5 Tips on Powerful Data Visualization
I’m a Data Scientist.
To an outsider, it’s a job title that might not sound so exciting. I spend a lot of time cleaning and organizing data, getting it ready for analysis. Its important work for our clients though; to be useful, data must be free from inaccurate records in order to provide valuable guidance.
However, the real thrill of data science, what gets my glasses foggy from excitement, is when data tells an unexpected story.
For a data scientist, the best way to tell a story to a wider audience is through visualizations.
What’s data visualization?
In a nutshell, data visualization is presenting data clearly through statistical graphics. Those graphics can vary, depending on the type of information. For example, I might use a bar chart to compare values, such as the performance of various machines in a work cell, but I might choose a line chart to display the change in performance over time. More complex stories may require more intricate visualizations, however, by keeping things simple can often make the most impact.
Data visualization often tells a story better than just numbers.
What’s a cool example?
One of data science’s dirty little secrets is that it can be quite a creative job. Data scientists are getting innovative at showing massive amounts of data in an interesting way. By combining a simple scatter plot with a timeline, this chart by Hannah Fairfield of the New York Times tells a compelling story while keeping it very readable.
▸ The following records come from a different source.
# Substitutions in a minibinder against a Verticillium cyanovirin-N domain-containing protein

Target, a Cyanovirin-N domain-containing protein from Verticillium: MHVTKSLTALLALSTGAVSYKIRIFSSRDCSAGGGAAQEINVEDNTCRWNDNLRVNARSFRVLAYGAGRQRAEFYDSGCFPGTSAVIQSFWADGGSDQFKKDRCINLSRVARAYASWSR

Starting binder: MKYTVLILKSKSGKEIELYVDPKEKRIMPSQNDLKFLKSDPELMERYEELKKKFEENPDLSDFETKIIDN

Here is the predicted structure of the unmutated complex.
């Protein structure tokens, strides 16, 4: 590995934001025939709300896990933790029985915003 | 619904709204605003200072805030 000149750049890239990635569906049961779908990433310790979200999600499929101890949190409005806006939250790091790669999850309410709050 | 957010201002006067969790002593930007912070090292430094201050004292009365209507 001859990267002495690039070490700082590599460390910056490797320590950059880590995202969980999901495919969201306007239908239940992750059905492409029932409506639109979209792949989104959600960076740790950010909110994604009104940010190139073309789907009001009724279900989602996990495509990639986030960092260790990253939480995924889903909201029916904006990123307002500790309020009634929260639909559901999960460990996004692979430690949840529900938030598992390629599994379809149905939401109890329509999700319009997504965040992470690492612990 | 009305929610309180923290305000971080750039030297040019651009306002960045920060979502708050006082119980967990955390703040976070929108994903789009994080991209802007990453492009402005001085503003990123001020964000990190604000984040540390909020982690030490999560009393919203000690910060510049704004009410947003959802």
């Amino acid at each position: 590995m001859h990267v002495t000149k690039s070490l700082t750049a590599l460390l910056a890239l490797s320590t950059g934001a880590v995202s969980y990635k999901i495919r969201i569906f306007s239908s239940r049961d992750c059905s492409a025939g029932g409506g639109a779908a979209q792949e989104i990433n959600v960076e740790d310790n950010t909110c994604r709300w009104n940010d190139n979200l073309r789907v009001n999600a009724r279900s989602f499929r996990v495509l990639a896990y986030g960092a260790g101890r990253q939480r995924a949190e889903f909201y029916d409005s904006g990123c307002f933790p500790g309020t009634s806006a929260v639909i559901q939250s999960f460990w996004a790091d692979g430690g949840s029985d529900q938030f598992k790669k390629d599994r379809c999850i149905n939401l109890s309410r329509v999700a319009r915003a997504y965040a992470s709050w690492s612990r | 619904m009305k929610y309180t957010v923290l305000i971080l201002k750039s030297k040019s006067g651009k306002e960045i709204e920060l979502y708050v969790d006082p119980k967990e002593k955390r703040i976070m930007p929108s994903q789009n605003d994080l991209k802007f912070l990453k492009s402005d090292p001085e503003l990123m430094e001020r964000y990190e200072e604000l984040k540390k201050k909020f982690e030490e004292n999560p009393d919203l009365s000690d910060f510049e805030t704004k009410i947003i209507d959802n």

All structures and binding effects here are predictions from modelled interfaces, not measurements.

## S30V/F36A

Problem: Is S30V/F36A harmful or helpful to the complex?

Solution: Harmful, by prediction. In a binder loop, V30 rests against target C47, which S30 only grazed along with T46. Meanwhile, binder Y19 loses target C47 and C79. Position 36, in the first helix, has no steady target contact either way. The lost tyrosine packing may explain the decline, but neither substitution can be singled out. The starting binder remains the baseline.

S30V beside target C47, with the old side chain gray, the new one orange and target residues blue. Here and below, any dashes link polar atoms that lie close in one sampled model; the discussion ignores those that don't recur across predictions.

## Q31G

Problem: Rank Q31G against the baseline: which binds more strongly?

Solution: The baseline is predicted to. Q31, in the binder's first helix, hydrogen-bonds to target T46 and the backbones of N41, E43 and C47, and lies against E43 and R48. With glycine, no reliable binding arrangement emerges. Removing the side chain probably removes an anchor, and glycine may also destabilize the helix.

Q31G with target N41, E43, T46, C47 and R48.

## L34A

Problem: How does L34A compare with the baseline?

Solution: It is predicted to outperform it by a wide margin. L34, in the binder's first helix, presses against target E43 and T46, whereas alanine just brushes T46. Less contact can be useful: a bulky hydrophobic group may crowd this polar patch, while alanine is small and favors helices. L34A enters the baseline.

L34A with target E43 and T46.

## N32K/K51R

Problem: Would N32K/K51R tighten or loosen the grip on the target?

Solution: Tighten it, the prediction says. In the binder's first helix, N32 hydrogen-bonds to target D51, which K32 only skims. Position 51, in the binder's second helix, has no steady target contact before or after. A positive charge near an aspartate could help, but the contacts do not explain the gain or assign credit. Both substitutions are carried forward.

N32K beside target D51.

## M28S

Why is it so damn compelling?
Increasingly, we’ve benefitted from data visualization through traditional or social media. Things like infographics, charts, and heat maps can tell an interesting and accessible story through data without using words. The right visualization can stop us in our tracks as we scroll through our Twitter feed. The New York Times, fivethirtyeight, and The Washington Post are examples of organizations that do this particularly well.
There are loads of theories on how the human brain can compare things. Here’s a simple exercise: take two pencils that are similar in length and place them far apart on your desk.
Can you tell which one is longer? Now, put them right beside each other. It’s much easier to determine which pencil is longer when they’re right next to each other. Understanding how the human brain makes comparisons helps in designing effective data visualizations.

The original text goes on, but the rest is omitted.